EXERCISE DIRECTIONS:
In the data below, find the line that contains "Threonine in place of heavy-chain Asp30, with" and the line that contains "Leucine in place of heavy-chain Arg109, with". Copy both, plus every line between them, exactly.

Start of LISTED RECORDS

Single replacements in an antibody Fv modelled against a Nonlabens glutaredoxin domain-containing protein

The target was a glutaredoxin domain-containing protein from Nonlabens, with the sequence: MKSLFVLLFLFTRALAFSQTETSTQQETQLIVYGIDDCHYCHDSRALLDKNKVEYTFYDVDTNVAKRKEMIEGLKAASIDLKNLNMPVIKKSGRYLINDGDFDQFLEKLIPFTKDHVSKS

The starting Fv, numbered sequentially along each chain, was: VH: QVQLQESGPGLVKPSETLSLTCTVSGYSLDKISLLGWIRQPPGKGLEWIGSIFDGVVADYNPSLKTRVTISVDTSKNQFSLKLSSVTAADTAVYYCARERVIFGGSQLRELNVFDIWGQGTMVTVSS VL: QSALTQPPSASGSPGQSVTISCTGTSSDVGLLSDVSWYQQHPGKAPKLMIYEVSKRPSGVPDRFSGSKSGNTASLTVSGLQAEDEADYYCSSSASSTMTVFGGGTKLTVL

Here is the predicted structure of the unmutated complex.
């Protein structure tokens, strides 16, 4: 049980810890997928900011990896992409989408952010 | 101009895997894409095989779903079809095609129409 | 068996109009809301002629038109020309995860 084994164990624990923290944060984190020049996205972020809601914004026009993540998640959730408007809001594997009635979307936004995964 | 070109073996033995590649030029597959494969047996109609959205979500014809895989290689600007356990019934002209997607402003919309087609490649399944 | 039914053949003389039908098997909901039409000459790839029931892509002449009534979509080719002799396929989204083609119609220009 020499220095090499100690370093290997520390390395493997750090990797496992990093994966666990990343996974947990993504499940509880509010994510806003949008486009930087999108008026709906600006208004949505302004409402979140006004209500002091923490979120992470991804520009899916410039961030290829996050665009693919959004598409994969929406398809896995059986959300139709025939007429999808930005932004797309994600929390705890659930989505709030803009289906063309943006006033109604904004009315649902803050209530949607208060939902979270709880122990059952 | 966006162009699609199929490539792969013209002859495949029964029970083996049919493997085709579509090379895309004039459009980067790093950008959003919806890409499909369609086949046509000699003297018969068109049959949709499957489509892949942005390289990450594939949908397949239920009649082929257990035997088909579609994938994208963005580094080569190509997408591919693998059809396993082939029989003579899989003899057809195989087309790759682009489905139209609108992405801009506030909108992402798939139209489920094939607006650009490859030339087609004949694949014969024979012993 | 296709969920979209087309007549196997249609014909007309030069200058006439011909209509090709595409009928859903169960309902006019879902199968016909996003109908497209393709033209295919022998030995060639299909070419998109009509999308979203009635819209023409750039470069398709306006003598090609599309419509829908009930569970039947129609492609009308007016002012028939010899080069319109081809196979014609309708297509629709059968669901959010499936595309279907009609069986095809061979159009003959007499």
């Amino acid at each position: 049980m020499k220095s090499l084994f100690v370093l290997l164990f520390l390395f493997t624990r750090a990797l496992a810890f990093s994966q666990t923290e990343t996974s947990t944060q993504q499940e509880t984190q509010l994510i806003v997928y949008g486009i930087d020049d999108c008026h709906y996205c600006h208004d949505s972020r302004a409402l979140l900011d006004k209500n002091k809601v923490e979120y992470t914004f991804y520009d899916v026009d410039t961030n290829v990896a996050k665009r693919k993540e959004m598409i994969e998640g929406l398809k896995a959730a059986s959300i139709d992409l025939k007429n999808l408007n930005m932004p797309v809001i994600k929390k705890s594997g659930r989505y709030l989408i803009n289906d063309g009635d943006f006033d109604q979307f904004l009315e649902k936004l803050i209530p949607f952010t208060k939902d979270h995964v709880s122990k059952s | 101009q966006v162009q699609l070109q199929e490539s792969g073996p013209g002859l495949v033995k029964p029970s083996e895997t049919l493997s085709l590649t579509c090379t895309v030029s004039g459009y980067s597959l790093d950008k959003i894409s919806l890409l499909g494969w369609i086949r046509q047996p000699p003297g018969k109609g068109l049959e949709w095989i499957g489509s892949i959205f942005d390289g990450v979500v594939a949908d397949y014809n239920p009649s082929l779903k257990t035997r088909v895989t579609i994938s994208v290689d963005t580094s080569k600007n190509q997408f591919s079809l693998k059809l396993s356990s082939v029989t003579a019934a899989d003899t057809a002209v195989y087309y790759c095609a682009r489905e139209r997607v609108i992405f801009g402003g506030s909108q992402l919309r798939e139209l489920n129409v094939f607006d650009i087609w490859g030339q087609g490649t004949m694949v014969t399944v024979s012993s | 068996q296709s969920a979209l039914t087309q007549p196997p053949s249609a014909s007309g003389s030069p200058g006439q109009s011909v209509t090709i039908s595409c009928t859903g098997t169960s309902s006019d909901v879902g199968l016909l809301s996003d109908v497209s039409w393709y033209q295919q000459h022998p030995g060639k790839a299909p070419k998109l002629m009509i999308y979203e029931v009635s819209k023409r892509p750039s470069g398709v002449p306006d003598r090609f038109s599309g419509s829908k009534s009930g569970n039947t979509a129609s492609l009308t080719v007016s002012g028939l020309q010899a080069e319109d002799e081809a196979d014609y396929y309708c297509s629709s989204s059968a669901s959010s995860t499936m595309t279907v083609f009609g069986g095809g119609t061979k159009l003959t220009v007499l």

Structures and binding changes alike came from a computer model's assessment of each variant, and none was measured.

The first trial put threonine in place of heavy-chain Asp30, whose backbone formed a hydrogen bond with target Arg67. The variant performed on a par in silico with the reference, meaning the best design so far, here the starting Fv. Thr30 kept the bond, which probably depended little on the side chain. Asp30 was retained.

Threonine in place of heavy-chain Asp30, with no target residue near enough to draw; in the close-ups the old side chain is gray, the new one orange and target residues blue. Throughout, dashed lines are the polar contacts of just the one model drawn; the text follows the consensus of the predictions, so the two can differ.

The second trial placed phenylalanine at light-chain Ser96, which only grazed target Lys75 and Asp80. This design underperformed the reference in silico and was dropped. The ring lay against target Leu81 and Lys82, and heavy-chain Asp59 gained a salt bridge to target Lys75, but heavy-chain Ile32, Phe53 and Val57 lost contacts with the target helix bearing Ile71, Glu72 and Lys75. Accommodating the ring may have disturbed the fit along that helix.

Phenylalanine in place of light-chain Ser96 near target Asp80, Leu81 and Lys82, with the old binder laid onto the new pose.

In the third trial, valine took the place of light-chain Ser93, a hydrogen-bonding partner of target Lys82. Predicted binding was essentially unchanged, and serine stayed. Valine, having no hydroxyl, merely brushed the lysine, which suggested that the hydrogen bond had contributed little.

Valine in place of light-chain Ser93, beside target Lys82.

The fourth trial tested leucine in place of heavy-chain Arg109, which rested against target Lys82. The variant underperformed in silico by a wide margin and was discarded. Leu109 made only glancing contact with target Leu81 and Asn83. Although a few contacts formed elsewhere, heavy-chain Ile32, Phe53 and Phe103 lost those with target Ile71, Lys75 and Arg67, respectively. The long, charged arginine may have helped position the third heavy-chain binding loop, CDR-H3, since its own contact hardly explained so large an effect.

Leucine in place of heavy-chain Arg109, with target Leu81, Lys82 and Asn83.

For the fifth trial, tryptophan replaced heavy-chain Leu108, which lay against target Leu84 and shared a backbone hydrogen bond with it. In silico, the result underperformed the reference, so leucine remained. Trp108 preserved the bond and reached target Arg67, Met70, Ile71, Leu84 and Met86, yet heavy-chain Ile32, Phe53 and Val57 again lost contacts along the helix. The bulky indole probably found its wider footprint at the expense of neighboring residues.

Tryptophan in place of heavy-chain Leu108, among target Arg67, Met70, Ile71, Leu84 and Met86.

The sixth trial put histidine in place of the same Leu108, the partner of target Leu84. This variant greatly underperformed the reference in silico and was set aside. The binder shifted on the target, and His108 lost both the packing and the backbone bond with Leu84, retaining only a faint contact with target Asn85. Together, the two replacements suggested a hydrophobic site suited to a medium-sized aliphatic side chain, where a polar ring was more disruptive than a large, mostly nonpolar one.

End of LISTED RECORDS

RESPONSE TO THIS EXERCISE:
Threonine in place of heavy-chain Asp30, with no target residue near enough to draw; in the close-ups the old side chain is gray, the new one orange and target residues blue. Throughout, dashed lines are the polar contacts of just the one model drawn; the text follows the consensus of the predictions, so the two can differ.

The second trial placed phenylalanine at light-chain Ser96, which only grazed target Lys75 and Asp80. This design underperformed the reference in silico and was dropped. The ring lay against target Leu81 and Lys82, and heavy-chain Asp59 gained a salt bridge to target Lys75, but heavy-chain Ile32, Phe53 and Val57 lost contacts with the target helix bearing Ile71, Glu72 and Lys75. Accommodating the ring may have disturbed the fit along that helix.

Phenylalanine in place of light-chain Ser96 near target Asp80, Leu81 and Lys82, with the old binder laid onto the new pose.

In the third trial, valine took the place of light-chain Ser93, a hydrogen-bonding partner of target Lys82. Predicted binding was essentially unchanged, and serine stayed. Valine, having no hydroxyl, merely brushed the lysine, which suggested that the hydrogen bond had contributed little.

Valine in place of light-chain Ser93, beside target Lys82.

The fourth trial tested leucine in place of heavy-chain Arg109, which rested against target Lys82. The variant underperformed in silico by a wide margin and was discarded. Leu109 made only glancing contact with target Leu81 and Asn83. Although a few contacts formed elsewhere, heavy-chain Ile32, Phe53 and Phe103 lost those with target Ile71, Lys75 and Arg67, respectively. The long, charged arginine may have helped position the third heavy-chain binding loop, CDR-H3, since its own contact hardly explained so large an effect.

Leucine in place of heavy-chain Arg109, with target Leu81, Lys82 and Asn83.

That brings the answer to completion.